(Records from a collection)

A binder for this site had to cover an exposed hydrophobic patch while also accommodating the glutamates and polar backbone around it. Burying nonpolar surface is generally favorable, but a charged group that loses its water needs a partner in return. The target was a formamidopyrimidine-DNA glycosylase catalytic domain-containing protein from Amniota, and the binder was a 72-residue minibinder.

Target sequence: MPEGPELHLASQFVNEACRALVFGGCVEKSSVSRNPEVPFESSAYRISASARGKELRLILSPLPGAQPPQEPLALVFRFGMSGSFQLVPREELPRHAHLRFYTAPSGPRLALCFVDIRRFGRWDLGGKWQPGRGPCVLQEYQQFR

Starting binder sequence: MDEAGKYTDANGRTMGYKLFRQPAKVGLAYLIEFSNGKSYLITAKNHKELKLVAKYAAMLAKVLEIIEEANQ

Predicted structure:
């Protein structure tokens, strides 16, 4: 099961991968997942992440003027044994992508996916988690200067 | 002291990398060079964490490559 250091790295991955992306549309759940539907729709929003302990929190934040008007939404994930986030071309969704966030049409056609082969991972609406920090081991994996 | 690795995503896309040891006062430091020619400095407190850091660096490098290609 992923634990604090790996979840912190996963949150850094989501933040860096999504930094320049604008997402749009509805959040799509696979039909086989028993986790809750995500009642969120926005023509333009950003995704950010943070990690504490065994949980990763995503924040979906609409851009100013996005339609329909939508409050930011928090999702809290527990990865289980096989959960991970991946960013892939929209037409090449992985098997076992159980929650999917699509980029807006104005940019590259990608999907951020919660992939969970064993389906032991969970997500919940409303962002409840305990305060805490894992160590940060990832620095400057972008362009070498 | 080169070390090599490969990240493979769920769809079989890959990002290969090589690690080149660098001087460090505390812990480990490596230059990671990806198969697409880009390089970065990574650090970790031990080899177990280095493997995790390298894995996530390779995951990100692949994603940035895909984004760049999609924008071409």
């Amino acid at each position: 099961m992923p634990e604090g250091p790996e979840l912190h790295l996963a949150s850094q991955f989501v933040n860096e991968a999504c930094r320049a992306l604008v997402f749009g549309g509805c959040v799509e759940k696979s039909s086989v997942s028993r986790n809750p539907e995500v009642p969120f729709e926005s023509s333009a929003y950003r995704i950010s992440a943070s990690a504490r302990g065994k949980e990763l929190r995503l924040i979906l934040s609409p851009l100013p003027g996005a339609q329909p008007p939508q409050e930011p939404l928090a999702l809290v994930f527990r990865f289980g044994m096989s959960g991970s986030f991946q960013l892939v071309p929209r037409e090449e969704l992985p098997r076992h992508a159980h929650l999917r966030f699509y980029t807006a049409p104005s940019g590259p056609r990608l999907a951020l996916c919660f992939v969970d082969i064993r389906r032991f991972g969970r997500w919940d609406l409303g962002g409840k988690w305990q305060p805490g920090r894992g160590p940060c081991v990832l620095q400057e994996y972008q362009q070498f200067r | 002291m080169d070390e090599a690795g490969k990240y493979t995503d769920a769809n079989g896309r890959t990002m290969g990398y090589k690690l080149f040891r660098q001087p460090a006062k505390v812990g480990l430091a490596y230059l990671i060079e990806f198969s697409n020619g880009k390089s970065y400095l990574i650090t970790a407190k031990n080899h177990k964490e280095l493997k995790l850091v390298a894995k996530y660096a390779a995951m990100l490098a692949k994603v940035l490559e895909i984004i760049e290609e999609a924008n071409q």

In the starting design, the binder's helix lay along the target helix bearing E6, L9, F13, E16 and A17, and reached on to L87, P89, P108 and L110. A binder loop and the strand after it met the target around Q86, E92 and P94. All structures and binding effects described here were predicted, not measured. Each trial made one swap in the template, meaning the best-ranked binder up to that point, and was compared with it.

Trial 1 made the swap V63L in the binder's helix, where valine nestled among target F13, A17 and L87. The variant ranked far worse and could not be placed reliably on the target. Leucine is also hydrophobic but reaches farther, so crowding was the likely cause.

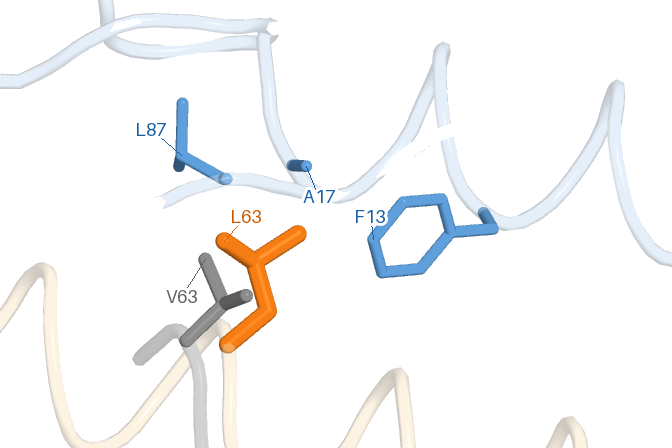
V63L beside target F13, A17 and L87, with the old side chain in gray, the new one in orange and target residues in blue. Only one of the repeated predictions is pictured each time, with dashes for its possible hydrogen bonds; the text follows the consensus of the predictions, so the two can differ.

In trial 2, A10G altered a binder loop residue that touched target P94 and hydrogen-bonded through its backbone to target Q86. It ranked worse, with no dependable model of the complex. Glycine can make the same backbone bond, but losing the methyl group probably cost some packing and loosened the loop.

* Task directions
Please retype the data exactly. The pictures do not go in.

* Exercise output
A binder for this site had to cover an exposed hydrophobic patch while also accommodating the glutamates and polar backbone around it. Burying nonpolar surface is generally favorable, but a charged group that loses its water needs a partner in return. The target was a formamidopyrimidine-DNA glycosylase catalytic domain-containing protein from Amniota, and the binder was a 72-residue minibinder.

Target sequence: MPEGPELHLASQFVNEACRALVFGGCVEKSSVSRNPEVPFESSAYRISASARGKELRLILSPLPGAQPPQEPLALVFRFGMSGSFQLVPREELPRHAHLRFYTAPSGPRLALCFVDIRRFGRWDLGGKWQPGRGPCVLQEYQQFR

Starting binder sequence: MDEAGKYTDANGRTMGYKLFRQPAKVGLAYLIEFSNGKSYLITAKNHKELKLVAKYAAMLAKVLEIIEEANQ

Predicted structure:
């Protein structure tokens, strides 16, 4: 099961991968997942992440003027044994992508996916988690200067 | 002291990398060079964490490559 250091790295991955992306549309759940539907729709929003302990929190934040008007939404994930986030071309969704966030049409056609082969991972609406920090081991994996 | 690795995503896309040891006062430091020619400095407190850091660096490098290609 992923634990604090790996979840912190996963949150850094989501933040860096999504930094320049604008997402749009509805959040799509696979039909086989028993986790809750995500009642969120926005023509333009950003995704950010943070990690504490065994949980990763995503924040979906609409851009100013996005339609329909939508409050930011928090999702809290527990990865289980096989959960991970991946960013892939929209037409090449992985098997076992159980929650999917699509980029807006104005940019590259990608999907951020919660992939969970064993389906032991969970997500919940409303962002409840305990305060805490894992160590940060990832620095400057972008362009070498 | 080169070390090599490969990240493979769920769809079989890959990002290969090589690690080149660098001087460090505390812990480990490596230059990671990806198969697409880009390089970065990574650090970790031990080899177990280095493997995790390298894995996530390779995951990100692949994603940035895909984004760049999609924008071409």
């Amino acid at each position: 099961m992923p634990e604090g250091p790996e979840l912190h790295l996963a949150s850094q991955f989501v933040n860096e991968a999504c930094r320049a992306l604008v997402f749009g549309g509805c959040v799509e759940k696979s039909s086989v997942s028993r986790n809750p539907e995500v009642p969120f729709e926005s023509s333009a929003y950003r995704i950010s992440a943070s990690a504490r302990g065994k949980e990763l929190r995503l924040i979906l934040s609409p851009l100013p003027g996005a339609q329909p008007p939508q409050e930011p939404l928090a999702l809290v994930f527990r990865f289980g044994m096989s959960g991970s986030f991946q960013l892939v071309p929209r037409e090449e969704l992985p098997r076992h992508a159980h929650l999917r966030f699509y980029t807006a049409p104005s940019g590259p056609r990608l999907a951020l996916c919660f992939v969970d082969i064993r389906r032991f991972g969970r997500w919940d609406l409303g962002g409840k988690w305990q305060p805490g920090r894992g160590p940060c081991v990832l620095q400057e994996y972008q362009q070498f200067r | 002291m080169d070390e090599a690795g490969k990240y493979t995503d769920a769809n079989g896309r890959t990002m290969g990398y090589k690690l080149f040891r660098q001087p460090a006062k505390v812990g480990l430091a490596y230059l990671i060079e990806f198969s697409n020619g880009k390089s970065y400095l990574i650090t970790a407190k031990n080899h177990k964490e280095l493997k995790l850091v390298a894995k996530y660096a390779a995951m990100l490098a692949k994603v940035l490559e895909i984004i760049e290609e999609a924008n071409q």

In the starting design, the binder's helix lay along the target helix bearing E6, L9, F13, E16 and A17, and reached on to L87, P89, P108 and L110. A binder loop and the strand after it met the target around Q86, E92 and P94. All structures and binding effects described here were predicted, not measured. Each trial made one swap in the template, meaning the best-ranked binder up to that point, and was compared with it.

Trial 1 made the swap V63L in the binder's helix, where valine nestled among target F13, A17 and L87. The variant ranked far worse and could not be placed reliably on the target. Leucine is also hydrophobic but reaches farther, so crowding was the likely cause.

V63L beside target F13, A17 and L87, with the old side chain in gray, the new one in orange and target residues in blue. Only one of the repeated predictions is pictured each time, with dashes for its possible hydrogen bonds; the text follows the consensus of the predictions, so the two can differ.

In trial 2, A10G altered a binder loop residue that touched target P94 and hydrogen-bonded through its backbone to target Q86. It ranked worse, with no dependable model of the complex. Glycine can make the same backbone bond, but losing the methyl group probably cost some packing and loosened the loop.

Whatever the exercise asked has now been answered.